What could make her sleepy all the time-and tired, too, because she had been the past few days-and make coffee taste lousy, too? Whatever it was, it seemed unfair. Coffee was the best legal weapon when you got worn out.
She couldn’t remember the last time she’d felt like this. And then, all of a sudden, she could. She let out a startled squawk of laughter. She hadn’t even thought about that in twenty-odd years. Yes, her period was a few days late, but so what? Her cycle was getting erratic anyway. Pretty soon, it would stop. She wouldn’t miss tampons and pads and cramps, not even a little bit.
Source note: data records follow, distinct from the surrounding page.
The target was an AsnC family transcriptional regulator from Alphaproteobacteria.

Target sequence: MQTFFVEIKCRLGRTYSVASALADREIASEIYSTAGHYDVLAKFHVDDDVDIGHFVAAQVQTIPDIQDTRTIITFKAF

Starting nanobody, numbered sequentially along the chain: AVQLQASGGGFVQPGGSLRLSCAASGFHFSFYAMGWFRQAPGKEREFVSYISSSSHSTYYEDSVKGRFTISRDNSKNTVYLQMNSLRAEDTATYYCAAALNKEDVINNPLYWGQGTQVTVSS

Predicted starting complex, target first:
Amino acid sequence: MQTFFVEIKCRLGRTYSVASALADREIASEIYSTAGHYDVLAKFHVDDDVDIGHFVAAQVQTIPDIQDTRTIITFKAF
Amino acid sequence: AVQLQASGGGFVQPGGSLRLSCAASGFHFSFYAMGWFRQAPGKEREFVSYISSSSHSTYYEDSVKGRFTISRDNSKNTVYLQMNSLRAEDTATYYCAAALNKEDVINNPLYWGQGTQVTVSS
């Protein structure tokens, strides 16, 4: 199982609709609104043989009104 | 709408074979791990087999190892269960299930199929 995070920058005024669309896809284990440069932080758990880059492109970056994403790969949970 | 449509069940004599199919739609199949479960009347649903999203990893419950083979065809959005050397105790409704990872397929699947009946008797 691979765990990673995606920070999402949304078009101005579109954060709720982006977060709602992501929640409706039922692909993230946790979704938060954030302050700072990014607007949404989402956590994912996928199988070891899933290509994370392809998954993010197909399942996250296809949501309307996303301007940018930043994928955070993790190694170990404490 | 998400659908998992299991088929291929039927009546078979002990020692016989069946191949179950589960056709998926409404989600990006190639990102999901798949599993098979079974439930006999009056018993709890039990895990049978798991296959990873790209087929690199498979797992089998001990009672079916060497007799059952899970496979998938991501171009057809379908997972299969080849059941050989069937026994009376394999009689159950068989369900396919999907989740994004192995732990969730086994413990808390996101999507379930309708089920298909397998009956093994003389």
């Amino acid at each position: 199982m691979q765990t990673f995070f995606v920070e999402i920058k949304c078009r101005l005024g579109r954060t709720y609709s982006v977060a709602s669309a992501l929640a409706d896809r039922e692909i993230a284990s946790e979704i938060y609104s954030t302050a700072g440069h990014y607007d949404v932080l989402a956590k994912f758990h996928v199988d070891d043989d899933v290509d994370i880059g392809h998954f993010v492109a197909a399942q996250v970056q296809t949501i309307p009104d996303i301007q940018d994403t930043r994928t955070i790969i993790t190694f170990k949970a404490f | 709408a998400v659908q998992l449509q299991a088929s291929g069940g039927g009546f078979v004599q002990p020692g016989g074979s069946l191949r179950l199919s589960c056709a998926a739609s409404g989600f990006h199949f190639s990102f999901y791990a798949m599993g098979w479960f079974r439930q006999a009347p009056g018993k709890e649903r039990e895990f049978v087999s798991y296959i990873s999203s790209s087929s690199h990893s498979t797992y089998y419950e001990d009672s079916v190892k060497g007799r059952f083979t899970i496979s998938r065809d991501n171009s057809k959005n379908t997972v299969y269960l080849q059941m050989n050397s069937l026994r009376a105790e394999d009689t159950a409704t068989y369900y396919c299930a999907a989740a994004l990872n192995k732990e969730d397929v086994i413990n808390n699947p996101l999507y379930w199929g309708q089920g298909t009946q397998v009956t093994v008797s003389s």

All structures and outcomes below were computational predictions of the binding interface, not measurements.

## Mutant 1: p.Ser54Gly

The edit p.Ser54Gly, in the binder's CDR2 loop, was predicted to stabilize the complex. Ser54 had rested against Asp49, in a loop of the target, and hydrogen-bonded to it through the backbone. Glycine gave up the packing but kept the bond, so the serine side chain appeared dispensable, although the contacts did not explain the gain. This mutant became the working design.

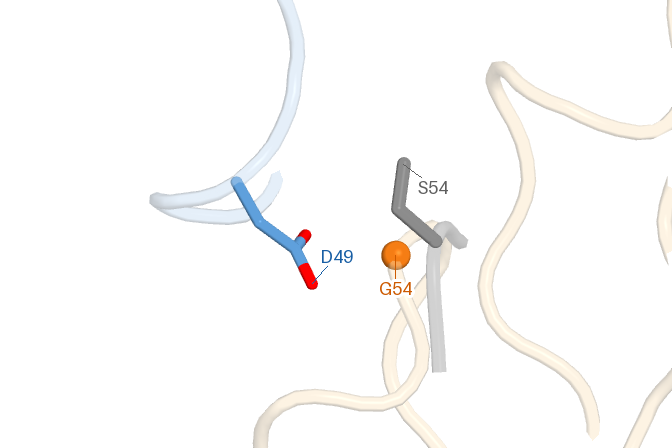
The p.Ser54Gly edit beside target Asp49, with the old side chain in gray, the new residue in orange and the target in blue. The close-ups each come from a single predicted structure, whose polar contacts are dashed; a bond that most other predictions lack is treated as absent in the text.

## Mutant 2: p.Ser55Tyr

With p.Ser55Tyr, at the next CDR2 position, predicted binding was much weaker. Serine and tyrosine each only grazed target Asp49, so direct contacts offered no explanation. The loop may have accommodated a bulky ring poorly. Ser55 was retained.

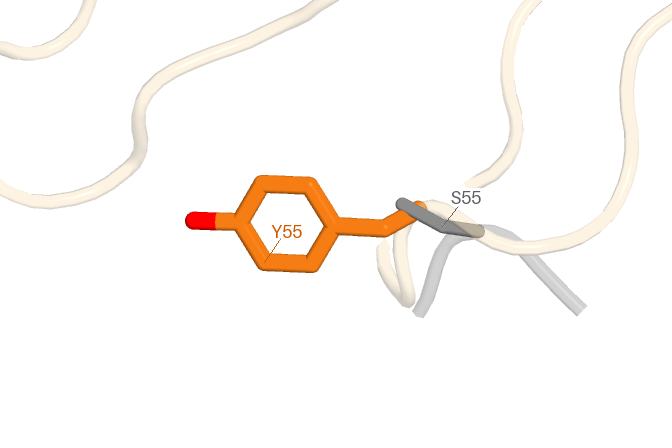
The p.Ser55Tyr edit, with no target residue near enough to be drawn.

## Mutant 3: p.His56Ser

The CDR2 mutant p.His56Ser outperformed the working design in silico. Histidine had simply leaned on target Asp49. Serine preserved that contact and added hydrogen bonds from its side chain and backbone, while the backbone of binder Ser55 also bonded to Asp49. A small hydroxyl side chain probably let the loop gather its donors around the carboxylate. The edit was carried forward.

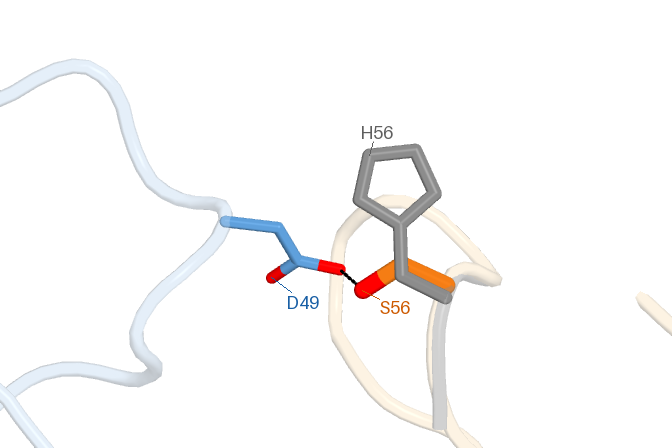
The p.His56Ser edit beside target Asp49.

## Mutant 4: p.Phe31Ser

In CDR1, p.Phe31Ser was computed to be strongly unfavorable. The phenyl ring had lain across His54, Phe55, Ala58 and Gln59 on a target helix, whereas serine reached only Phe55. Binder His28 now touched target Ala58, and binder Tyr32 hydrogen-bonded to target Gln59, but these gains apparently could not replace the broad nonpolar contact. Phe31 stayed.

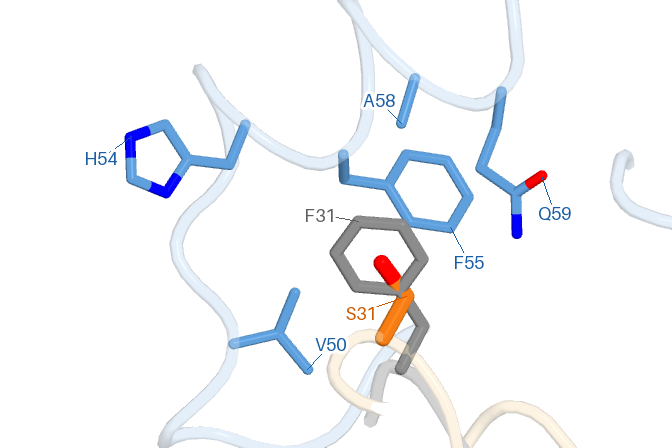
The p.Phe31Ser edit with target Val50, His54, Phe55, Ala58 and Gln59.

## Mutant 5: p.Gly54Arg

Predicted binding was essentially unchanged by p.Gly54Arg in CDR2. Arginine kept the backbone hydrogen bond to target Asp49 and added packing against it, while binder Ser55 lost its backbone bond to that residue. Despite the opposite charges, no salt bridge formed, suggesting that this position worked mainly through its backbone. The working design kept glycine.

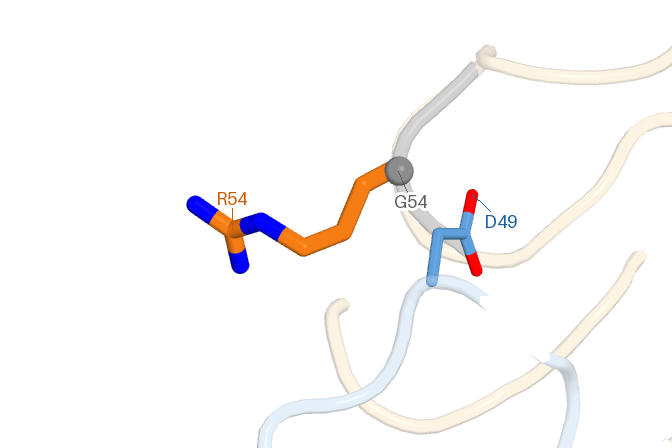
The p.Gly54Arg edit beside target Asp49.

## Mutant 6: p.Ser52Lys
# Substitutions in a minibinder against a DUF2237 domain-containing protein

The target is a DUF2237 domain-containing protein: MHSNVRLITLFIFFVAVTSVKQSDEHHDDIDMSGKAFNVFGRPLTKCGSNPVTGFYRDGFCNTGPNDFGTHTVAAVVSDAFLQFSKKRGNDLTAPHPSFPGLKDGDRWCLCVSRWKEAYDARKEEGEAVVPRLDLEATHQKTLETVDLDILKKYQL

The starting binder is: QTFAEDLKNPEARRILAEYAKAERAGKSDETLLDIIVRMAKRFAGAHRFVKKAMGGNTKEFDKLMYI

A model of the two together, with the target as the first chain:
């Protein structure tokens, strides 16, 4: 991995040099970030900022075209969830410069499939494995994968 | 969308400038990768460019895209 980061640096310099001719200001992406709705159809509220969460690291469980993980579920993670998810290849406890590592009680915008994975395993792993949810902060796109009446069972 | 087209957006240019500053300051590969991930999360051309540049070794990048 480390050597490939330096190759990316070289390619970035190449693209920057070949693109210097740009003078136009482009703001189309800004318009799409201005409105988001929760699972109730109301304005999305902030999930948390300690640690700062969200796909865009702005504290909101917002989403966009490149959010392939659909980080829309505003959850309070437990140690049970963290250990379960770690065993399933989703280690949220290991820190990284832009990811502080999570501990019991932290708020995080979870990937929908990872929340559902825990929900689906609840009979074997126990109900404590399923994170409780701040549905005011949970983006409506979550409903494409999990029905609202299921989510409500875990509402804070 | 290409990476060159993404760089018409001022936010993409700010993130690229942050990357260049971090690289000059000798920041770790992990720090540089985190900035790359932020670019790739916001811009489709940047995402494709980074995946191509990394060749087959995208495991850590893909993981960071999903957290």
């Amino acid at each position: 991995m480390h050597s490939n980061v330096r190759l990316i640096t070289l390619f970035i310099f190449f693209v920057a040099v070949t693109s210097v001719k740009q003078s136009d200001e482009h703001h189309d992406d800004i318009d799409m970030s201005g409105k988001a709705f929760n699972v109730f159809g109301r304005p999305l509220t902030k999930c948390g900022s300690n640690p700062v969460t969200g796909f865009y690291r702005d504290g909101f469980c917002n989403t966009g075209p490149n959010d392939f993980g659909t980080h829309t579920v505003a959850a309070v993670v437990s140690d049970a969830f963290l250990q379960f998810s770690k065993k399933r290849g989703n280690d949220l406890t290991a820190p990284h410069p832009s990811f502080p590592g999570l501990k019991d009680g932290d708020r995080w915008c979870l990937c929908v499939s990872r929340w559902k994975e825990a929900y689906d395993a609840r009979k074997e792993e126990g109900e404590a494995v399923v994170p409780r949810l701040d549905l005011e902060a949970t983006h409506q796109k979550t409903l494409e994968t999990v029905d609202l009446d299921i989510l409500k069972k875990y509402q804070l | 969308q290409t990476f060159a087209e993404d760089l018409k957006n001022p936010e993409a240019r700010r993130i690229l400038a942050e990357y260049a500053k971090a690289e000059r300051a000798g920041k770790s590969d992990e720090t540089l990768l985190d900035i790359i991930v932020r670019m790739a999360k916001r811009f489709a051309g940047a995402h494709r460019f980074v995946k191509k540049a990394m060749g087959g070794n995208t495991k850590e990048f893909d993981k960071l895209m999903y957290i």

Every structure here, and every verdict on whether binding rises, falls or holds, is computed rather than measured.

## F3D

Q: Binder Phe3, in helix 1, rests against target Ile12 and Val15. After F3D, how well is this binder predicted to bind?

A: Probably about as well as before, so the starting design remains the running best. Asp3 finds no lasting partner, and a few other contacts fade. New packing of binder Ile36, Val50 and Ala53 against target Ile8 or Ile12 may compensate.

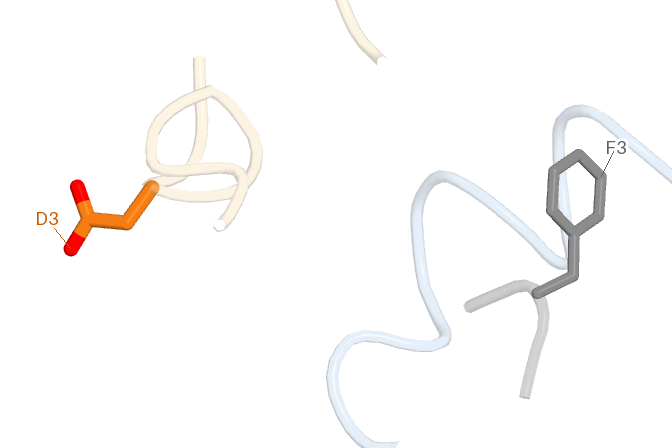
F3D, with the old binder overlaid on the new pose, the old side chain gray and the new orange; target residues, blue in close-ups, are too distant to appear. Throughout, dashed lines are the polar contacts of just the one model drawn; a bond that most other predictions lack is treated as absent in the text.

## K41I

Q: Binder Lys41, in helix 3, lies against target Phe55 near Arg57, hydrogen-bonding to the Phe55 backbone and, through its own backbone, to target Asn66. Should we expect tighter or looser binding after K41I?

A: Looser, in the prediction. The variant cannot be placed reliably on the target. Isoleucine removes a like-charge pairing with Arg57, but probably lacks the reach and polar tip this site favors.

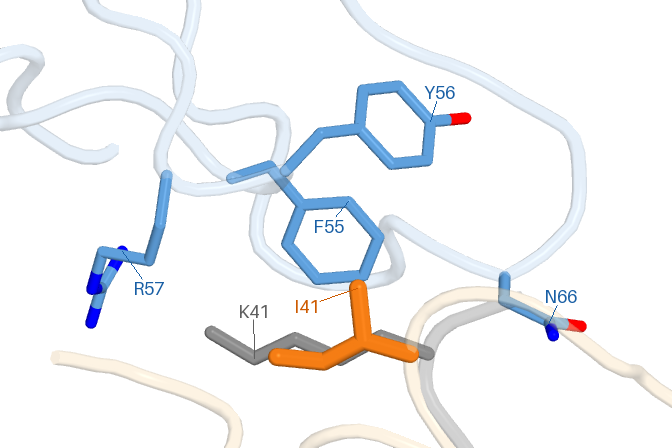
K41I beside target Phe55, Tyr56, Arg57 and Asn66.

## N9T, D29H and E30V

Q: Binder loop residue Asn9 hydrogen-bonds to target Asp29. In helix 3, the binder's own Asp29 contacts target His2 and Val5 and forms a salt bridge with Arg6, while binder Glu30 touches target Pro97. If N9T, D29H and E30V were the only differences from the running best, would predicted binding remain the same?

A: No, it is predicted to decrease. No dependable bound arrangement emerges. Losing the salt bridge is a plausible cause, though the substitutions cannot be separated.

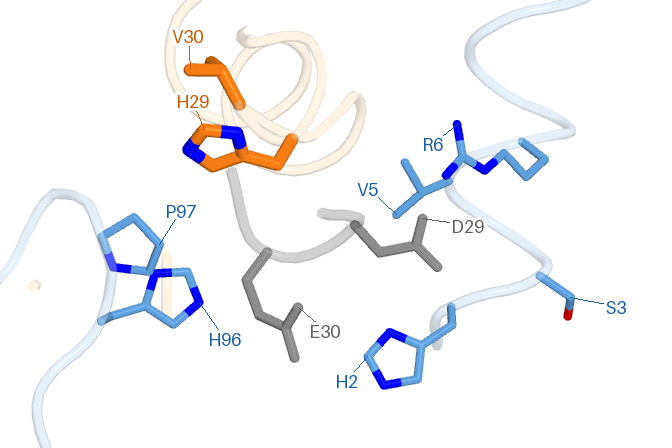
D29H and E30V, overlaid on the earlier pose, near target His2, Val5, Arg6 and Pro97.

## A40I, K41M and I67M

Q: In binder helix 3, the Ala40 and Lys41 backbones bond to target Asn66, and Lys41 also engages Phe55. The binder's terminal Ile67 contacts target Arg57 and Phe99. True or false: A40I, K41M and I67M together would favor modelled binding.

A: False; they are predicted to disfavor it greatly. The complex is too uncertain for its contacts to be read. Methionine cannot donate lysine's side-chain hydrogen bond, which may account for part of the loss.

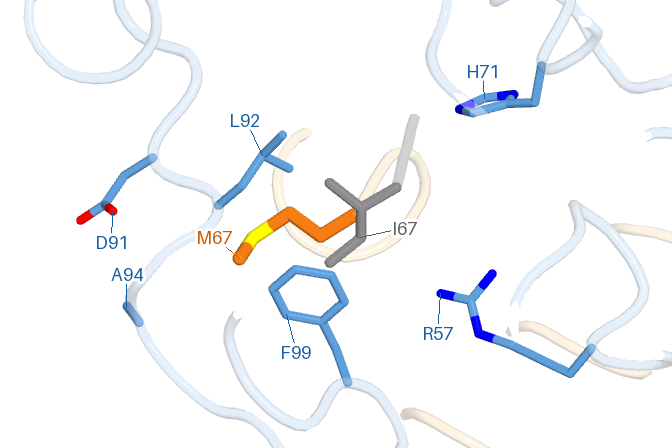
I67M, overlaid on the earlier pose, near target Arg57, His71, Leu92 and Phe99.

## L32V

“It’s nutso,” she said out loud. Had she worn her diaphragm every single time she’d gone to bed with Teo? She knew damn well she hadn’t. When you started making love, pausing to go into the john and smear the contraption (Colin had called it a manhole cover-the kind of thing he thought was funny) with contraceptive goop was a great way to break the mood. She hadn’t thought she was taking a chance, or much of one.
She still couldn’t believe it. The rabbit died-laughing. That was what the gal on the ’70s TV show said when she found out she was going to have a change-of-life baby. She hadn’t wanted her life to change that way, so she got an abortion instead.
“Ridiculous,” Louise said. This had to be something, anything, else. Dr. DiVicenzo would tell her she’d come down with a virus. Or he’d tell her it was all her imagination. His fee would be real, though.
Not long before the lunch break, Louise did nod off. It was only for a couple of minutes, and she was sure she woke up again before anybody saw her, but even so… Sometimes you felt refreshed after a little nap. Louise felt she needed another little nap. A big one would be even better.
In lieu of coffee, she went into the ladies’ room and splashed cold water on her face. That did help, some. She had to repair her makeup afterwards. No one walked in on her. Sometimes lucky was better than good: one more notion she’d heard from her ex. You could wash a man right out of your hair, but washing him out of your brain was a hell of a lot harder.
She gulped her brown-bag sandwich (Swiss and turkey ham on rye) and apple at her desk. Then she drove to the Walgreens a few blocks from the ramen works. Half a dozen brands to choose from. The supervolcano hadn’t kept them from getting here, or maybe they were made locally. When she went to the register, she started to pull out her Visa, then thought better of it and paid cash instead.
You didn’t have to kill a rabbit nowadays, or mess around with frogs, or anything icky like that. Louise went back into the ladies’ room. In the privacy of a stall, she peed on the Clearblue test strip. She supposed she’d bought that one because this whole thing came out of the Clearblue sky.
She didn’t wear a watch any more. She used the clock in her cell phone to count off the minutes till the result that showed was reliable. She didn’t, she wouldn’t, she flat-out refused to, look at the strip till then.
Time. “Ready or not, here I come,” she muttered, as if at hide-and-seek. She looked.